High-risk code writing
The number one reason, from my experience, is the nature of our work being "high-risk". Meaning, when we write the first line of code in the script, we usually don’t know what will happen with it – Will it work? Will it be in production? Will we use it ever again? Is it worth anything?
We might end up spending much of our time on risky POCs or one-time data explorations. In those cases, writing the neatest time-consuming code might not be the right way to go. But then, this POC we wrote in a sketchy fashion turns into an actual project, it even gets to production, and its code is a mess! Sounds familiar? Used to happen to me all the time.
Time-consuming
What’s common to all code writers out there is the time aspect. Writing clean code costs more time in the first place since you need to think twice before writing any line of code. We’re always pushed or encouraged to get things done, fast, and it might come at the expense of our code.
Just remember – getting things done fast, while in a hurry, can come to bite you later when you’re dealing with bugs on a daily basis. Your time spent writing clean code will for sure pay for itself in the time saved on bugs.
Metrics
Another reason for the struggle is the way we are measured. As data scientists, our employer is looking for results – accurate predictions, insightful data findings, up-to-date technologies. But often, no one looks under the hood and marks the quarter’s task as successful only if our code is neat. Code infrastructure and conditions are internal goals for your teams and it’s harder to make others aware of them.
Some basic principles
If you’ve made it this far and you want to make your code cleaner, here are some of my favorite guidelines:
Match your code quality to the draft level
High-risk POCs or data explorations can start as drafts, with your code getting neater as you’re progressing
Follow standard conventions
This includes meaningful names for variables, functions, and classes; Constants instead of hard-coded strings and integers; Consistent formatting.

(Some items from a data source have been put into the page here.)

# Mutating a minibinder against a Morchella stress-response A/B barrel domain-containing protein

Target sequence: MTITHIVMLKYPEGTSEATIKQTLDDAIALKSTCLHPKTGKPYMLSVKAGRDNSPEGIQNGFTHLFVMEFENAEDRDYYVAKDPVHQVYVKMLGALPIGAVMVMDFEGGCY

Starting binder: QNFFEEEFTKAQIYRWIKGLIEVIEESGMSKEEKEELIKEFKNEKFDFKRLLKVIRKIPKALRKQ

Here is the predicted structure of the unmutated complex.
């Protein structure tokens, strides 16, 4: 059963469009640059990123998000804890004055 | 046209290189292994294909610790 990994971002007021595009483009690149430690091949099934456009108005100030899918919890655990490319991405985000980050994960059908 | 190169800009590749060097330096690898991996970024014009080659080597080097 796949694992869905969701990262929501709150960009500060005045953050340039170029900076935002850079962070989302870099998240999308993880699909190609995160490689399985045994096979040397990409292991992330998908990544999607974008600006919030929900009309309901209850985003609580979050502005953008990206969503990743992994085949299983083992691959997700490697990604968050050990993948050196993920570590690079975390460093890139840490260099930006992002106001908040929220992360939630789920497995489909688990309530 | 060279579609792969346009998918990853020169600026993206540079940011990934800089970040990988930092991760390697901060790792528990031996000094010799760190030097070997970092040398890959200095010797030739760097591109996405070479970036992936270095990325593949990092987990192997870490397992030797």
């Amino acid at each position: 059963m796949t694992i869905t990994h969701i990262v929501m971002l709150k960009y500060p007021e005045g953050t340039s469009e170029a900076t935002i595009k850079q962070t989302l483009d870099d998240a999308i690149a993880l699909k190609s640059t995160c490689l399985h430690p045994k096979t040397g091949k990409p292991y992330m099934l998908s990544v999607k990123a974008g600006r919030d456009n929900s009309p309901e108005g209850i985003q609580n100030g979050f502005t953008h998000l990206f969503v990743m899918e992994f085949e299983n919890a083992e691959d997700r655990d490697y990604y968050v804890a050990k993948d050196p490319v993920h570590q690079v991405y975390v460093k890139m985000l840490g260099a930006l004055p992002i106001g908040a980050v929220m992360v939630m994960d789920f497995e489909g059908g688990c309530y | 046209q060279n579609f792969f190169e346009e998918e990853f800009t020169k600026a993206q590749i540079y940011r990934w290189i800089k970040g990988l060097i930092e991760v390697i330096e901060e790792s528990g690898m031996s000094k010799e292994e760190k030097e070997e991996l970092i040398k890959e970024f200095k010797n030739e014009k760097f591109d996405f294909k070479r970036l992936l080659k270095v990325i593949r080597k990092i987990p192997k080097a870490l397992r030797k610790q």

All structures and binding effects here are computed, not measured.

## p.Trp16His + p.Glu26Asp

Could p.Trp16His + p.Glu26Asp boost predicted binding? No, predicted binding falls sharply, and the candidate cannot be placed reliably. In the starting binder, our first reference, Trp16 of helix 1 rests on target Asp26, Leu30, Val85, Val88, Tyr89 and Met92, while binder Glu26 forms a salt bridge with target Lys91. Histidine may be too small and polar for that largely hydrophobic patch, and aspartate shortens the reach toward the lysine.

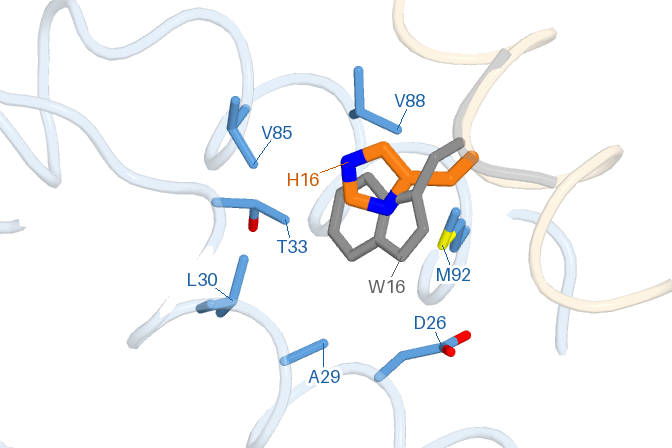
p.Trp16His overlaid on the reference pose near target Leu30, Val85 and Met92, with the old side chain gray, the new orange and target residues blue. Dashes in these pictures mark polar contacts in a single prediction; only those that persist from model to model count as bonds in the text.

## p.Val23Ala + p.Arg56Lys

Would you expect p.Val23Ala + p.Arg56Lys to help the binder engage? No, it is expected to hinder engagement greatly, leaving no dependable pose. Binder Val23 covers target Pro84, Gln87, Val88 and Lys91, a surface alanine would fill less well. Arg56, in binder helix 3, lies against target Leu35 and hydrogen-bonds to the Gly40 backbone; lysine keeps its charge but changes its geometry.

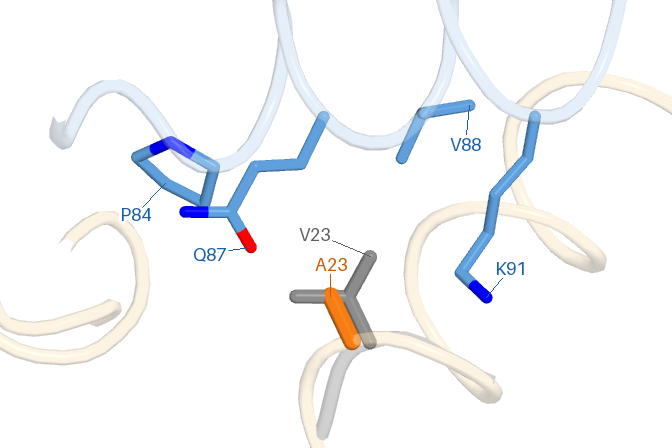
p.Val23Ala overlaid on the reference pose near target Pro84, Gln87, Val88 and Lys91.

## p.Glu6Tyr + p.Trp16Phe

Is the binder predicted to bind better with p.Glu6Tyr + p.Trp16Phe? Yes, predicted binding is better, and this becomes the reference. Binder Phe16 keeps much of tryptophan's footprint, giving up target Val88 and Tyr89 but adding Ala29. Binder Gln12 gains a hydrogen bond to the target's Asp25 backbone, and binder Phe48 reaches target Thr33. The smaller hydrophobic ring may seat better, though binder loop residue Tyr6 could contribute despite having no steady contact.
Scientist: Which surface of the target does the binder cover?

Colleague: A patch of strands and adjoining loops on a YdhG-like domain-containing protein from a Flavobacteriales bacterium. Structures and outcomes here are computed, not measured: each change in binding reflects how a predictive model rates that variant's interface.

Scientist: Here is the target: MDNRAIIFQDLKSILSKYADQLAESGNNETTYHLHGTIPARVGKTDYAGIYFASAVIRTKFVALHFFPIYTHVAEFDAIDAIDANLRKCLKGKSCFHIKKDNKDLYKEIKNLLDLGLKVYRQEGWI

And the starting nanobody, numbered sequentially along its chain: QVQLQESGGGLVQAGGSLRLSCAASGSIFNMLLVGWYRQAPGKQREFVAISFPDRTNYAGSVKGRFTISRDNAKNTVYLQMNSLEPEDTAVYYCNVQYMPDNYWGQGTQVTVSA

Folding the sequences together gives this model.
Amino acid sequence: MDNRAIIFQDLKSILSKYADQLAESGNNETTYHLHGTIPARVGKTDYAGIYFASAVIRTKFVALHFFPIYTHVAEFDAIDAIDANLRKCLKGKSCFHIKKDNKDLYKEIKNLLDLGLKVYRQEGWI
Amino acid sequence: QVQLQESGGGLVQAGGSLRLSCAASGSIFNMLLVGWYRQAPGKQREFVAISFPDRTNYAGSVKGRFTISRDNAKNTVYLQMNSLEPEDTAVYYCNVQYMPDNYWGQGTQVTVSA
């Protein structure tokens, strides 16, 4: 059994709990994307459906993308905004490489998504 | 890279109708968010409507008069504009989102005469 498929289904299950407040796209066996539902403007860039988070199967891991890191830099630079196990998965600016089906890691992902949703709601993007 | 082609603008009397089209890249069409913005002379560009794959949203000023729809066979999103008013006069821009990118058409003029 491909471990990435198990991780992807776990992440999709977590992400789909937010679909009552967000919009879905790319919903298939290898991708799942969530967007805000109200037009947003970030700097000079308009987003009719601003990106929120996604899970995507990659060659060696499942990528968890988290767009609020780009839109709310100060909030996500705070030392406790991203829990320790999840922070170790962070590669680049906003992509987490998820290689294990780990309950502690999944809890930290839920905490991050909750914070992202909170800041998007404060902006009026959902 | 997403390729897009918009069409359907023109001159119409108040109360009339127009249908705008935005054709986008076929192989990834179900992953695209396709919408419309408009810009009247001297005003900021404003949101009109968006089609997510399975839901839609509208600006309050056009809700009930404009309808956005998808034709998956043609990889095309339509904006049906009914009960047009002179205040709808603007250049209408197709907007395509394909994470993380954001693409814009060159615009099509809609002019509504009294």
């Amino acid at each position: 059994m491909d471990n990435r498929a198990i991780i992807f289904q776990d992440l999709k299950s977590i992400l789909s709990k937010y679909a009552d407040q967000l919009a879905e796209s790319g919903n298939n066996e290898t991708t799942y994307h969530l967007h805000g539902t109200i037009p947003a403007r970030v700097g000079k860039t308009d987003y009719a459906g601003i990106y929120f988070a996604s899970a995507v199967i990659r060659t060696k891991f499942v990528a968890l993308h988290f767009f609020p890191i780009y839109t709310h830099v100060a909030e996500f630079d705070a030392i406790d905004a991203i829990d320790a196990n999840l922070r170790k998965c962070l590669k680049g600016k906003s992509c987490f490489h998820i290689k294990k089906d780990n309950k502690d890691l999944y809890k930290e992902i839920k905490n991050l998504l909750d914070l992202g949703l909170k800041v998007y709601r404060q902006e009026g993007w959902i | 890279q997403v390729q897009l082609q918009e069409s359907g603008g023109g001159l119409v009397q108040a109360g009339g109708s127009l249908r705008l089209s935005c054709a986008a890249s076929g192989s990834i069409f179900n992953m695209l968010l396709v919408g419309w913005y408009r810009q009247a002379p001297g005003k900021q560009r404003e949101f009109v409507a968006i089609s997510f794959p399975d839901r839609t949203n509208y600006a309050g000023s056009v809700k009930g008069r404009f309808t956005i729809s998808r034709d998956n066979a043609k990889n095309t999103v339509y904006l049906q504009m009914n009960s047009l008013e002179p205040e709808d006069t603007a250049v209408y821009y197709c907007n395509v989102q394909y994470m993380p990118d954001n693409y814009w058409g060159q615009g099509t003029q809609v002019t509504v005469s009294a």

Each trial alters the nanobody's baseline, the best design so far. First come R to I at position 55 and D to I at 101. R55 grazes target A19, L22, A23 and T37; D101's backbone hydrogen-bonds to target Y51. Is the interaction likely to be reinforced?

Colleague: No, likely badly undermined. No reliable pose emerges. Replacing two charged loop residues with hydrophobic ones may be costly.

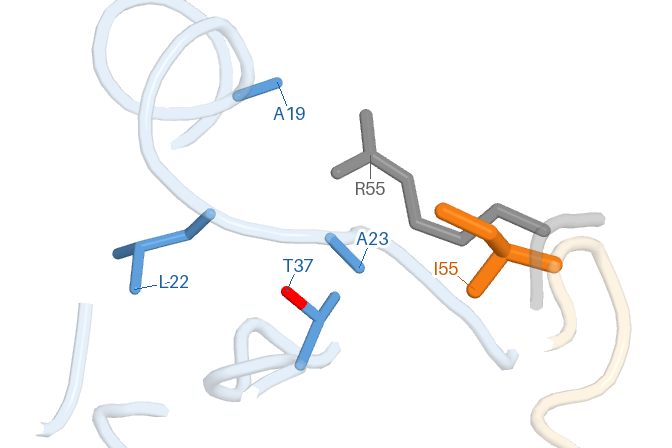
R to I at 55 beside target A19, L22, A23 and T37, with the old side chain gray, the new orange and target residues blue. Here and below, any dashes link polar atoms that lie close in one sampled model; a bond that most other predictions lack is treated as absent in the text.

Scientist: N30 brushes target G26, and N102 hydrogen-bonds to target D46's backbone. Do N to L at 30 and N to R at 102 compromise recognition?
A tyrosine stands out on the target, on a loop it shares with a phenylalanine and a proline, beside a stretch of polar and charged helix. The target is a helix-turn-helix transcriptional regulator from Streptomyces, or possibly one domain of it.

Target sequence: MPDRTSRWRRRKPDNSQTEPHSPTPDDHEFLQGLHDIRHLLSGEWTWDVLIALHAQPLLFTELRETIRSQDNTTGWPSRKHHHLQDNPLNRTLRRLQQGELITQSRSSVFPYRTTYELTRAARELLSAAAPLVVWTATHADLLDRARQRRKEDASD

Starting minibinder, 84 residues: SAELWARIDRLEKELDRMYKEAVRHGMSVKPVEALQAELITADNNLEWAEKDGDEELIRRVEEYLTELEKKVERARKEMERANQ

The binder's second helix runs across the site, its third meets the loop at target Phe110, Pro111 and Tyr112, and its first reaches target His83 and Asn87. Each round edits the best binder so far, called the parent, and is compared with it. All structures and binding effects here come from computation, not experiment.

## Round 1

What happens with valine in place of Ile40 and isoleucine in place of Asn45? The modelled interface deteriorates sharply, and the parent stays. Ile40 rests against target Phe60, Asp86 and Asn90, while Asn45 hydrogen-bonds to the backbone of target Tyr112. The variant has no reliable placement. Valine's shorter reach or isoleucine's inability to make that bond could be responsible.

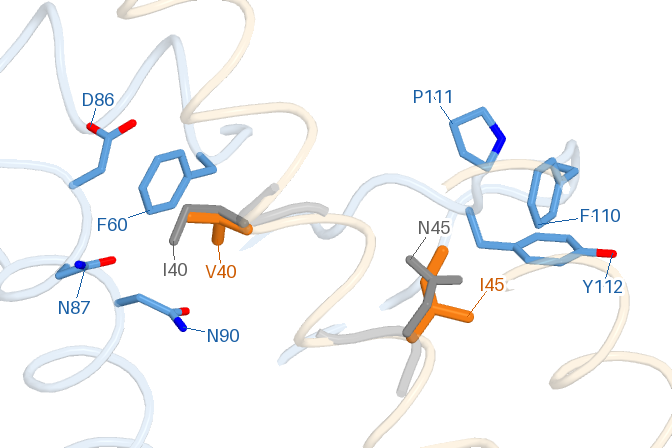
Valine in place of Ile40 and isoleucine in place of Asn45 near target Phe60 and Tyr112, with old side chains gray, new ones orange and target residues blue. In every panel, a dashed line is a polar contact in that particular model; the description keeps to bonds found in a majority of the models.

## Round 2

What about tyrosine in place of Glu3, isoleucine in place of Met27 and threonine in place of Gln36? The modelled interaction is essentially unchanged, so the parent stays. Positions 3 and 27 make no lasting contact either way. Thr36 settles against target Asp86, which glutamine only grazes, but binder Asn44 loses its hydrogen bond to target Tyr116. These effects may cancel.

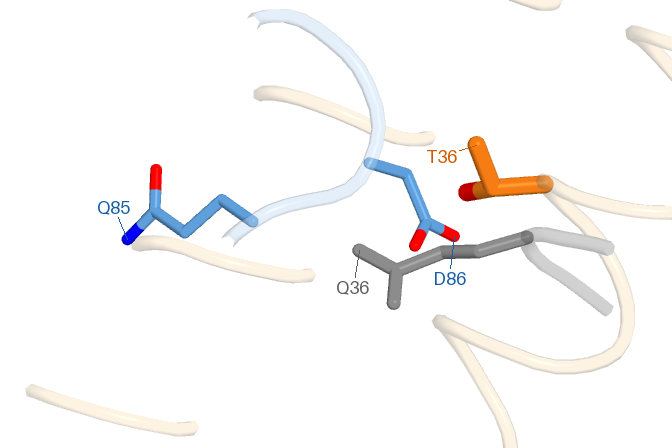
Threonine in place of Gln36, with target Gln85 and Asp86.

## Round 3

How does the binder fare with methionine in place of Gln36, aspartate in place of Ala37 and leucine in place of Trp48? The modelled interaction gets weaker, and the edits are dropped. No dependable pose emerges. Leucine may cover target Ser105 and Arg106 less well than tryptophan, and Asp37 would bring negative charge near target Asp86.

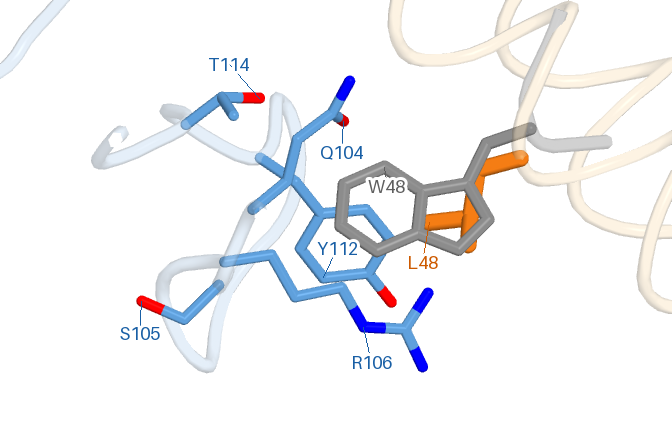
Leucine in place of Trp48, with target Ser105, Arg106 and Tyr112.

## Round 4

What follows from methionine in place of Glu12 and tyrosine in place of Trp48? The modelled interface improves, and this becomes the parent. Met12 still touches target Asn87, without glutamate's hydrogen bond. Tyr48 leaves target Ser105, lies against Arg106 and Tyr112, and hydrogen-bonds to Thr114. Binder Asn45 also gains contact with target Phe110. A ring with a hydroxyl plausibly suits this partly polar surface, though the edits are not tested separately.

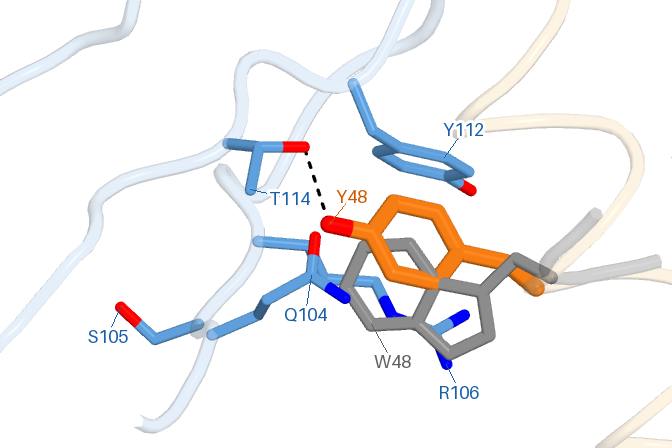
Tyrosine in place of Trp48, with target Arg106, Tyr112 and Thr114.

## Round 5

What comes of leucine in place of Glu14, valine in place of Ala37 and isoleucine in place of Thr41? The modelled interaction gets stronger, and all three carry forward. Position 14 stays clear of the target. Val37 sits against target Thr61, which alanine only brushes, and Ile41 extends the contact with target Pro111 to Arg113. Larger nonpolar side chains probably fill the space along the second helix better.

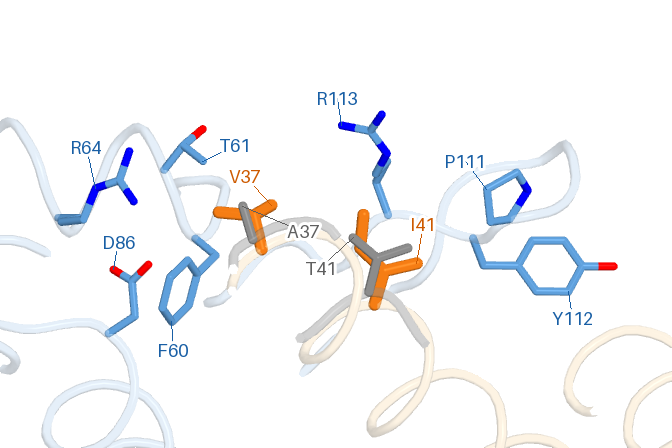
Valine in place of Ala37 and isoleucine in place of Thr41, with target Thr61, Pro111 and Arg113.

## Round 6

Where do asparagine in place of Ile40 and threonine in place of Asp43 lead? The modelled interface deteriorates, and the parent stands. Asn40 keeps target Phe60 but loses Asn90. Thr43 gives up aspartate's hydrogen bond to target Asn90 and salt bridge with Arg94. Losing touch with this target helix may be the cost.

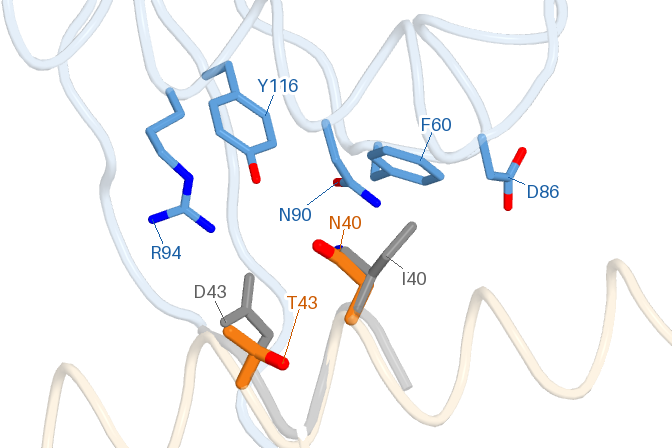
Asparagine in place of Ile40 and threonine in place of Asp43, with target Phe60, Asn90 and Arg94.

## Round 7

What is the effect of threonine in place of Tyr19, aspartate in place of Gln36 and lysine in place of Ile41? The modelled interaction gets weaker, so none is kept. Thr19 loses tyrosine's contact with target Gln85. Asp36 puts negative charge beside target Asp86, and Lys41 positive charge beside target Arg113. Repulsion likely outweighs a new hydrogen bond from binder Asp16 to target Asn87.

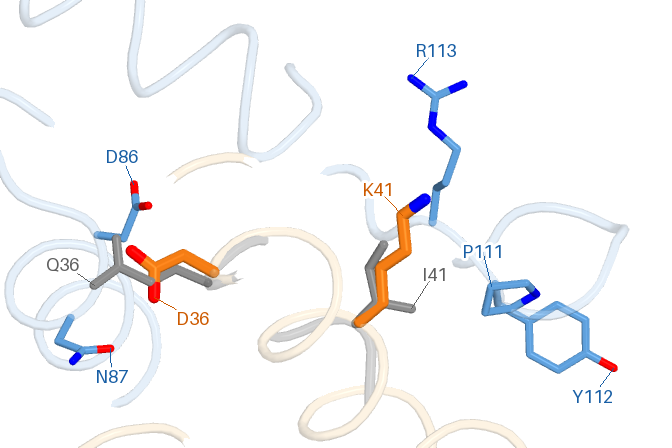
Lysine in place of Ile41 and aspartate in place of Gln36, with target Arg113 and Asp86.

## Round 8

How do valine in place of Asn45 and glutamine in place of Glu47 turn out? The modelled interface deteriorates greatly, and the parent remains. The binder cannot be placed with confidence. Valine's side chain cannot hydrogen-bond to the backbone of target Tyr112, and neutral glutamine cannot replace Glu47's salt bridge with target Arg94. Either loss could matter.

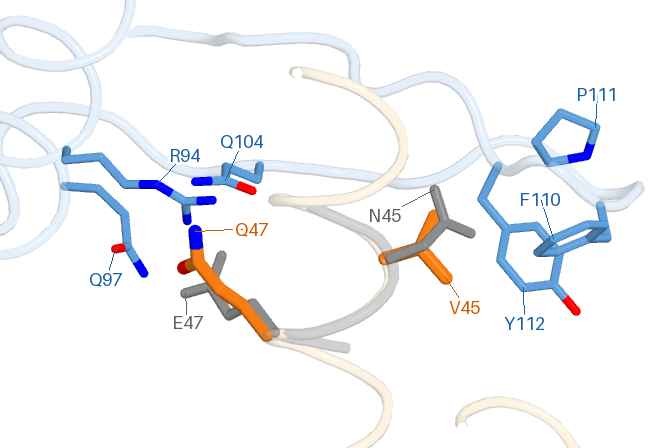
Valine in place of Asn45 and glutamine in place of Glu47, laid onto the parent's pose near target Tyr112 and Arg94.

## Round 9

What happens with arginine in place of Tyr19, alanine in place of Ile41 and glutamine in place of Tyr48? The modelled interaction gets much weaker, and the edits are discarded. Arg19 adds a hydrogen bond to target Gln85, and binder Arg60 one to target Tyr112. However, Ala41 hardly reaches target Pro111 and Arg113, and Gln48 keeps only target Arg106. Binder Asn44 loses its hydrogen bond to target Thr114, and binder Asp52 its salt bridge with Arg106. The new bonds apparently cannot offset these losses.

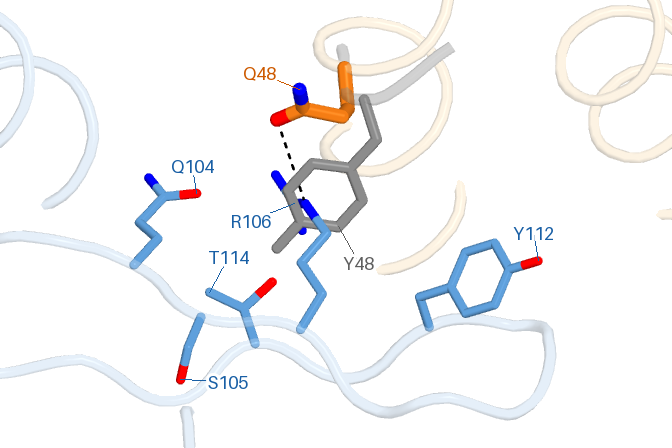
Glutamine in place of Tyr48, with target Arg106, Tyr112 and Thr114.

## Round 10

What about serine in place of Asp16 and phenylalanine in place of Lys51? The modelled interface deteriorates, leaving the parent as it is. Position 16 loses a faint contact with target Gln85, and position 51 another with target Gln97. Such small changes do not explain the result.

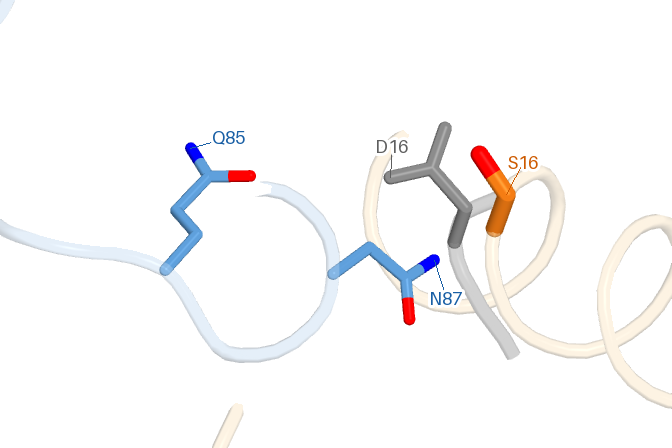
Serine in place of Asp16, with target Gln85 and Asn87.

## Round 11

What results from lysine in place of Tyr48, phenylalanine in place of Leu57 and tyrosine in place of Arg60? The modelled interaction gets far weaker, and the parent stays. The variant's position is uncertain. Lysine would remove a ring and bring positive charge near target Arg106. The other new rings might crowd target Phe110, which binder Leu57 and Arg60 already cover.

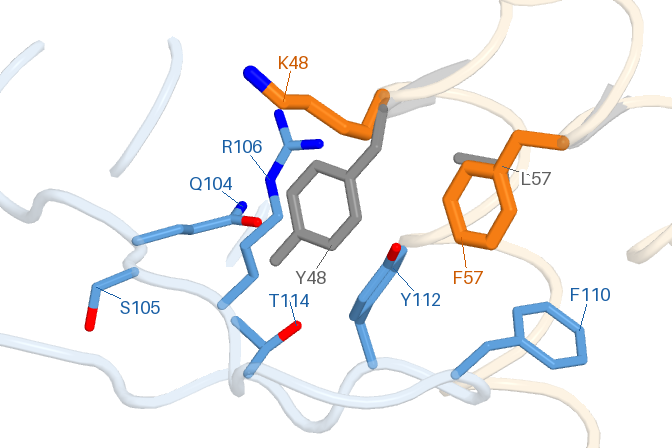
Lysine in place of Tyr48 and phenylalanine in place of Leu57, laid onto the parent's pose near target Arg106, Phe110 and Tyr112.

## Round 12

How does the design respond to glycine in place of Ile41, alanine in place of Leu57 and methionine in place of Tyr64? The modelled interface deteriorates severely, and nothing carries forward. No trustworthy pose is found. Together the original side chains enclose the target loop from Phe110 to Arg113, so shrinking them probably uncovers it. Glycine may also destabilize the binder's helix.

Make your functions awesome
Each function should do one thing and one thing only. They should be short and have no side effects.
Less is more
Your code should be as short as possible, without comments (unless they tell you WHY, but never HOW). Plus, make sure you delete commented-out code, as it only causes clutter.
Keep it simple
Simpler is always better, so try to reduce complexity as much as possible.
Boy scout rule – leave the campground cleaner than you found it
When working in a team – don’t be afraid to change someone else’s code. When working alone – change your own code when giving it a second look.
The newspaper article principle
The top of your script should be the most top-level functions, with more details as you go down.
If you want to know more, you’re welcome to check out the second part of my tutorial which explains how to implement those guidelines and lists a few more to watch.
The change starts now
Writing clean code is possible for anyone, anytime. It doesn’t matter if you’re junior or experienced, all it takes is one simple thing – wanting it. The change starts from within.
In Yoga, there’s a notion of thinking about doing something, even if you don’t necessarily succeed. Your intentions are what matters.
I find it very similar for writing code. We don’t necessarily have to follow all of the protocols or do it perfectly. Just having it in the back of our minds, wanting it, and thinking about it will surely make our code better. And of course, practice makes perfect. If you don’t believe me, just try and see for yourself!